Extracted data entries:
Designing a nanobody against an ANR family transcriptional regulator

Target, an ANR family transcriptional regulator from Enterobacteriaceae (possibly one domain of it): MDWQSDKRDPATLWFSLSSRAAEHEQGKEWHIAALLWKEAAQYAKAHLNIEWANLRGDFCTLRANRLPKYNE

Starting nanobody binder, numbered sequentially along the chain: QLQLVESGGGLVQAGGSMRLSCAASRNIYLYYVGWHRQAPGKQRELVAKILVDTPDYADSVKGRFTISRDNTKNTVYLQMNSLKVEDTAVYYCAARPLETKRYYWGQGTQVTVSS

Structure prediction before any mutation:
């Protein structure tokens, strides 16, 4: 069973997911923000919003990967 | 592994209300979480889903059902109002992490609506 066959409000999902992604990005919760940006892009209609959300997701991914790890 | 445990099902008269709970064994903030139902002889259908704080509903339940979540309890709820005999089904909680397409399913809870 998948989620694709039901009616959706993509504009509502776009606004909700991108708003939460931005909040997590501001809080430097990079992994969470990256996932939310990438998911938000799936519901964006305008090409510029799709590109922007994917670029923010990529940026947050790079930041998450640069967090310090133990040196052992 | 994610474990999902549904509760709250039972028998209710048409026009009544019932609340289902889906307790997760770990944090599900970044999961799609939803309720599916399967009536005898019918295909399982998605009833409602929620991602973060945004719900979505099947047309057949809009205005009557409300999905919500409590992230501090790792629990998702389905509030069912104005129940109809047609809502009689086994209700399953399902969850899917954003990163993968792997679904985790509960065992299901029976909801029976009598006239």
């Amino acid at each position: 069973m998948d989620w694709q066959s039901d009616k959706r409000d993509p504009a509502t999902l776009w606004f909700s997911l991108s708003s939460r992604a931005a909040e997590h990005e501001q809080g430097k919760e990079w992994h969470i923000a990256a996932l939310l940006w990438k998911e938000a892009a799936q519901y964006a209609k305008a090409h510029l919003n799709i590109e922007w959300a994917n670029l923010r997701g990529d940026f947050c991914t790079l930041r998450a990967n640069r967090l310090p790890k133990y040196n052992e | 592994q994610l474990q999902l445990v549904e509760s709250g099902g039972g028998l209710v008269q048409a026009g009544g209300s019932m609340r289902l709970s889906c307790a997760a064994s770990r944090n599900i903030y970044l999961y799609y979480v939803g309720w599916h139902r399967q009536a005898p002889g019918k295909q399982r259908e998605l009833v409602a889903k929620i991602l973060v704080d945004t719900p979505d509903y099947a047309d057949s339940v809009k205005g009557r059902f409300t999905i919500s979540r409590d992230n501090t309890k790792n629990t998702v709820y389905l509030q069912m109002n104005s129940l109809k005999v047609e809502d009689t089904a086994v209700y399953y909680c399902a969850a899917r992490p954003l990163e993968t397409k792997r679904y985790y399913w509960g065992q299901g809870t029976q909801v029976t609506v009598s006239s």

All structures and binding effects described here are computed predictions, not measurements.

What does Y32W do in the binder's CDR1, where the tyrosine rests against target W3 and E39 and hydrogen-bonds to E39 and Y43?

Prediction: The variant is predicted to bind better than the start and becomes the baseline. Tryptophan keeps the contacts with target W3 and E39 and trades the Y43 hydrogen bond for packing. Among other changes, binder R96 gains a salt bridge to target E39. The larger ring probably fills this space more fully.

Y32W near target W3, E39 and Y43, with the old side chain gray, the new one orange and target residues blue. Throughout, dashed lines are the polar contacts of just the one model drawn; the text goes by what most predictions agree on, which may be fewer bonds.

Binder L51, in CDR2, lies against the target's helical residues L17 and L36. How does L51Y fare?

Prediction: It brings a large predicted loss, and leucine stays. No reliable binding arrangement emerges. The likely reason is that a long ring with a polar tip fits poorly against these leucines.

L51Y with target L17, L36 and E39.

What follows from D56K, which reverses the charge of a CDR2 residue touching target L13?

§ Task item: Nothing but the lines from the top of the entries above through the line with "Structure prediction before" should be set down, each exactly as written.

§ Answer section:
Designing a nanobody against an ANR family transcriptional regulator

Target, an ANR family transcriptional regulator from Enterobacteriaceae (possibly one domain of it): MDWQSDKRDPATLWFSLSSRAAEHEQGKEWHIAALLWKEAAQYAKAHLNIEWANLRGDFCTLRANRLPKYNE

Starting nanobody binder, numbered sequentially along the chain: QLQLVESGGGLVQAGGSMRLSCAASRNIYLYYVGWHRQAPGKQRELVAKILVDTPDYADSVKGRFTISRDNTKNTVYLQMNSLKVEDTAVYYCAARPLETKRYYWGQGTQVTVSS

Structure prediction before any mutation:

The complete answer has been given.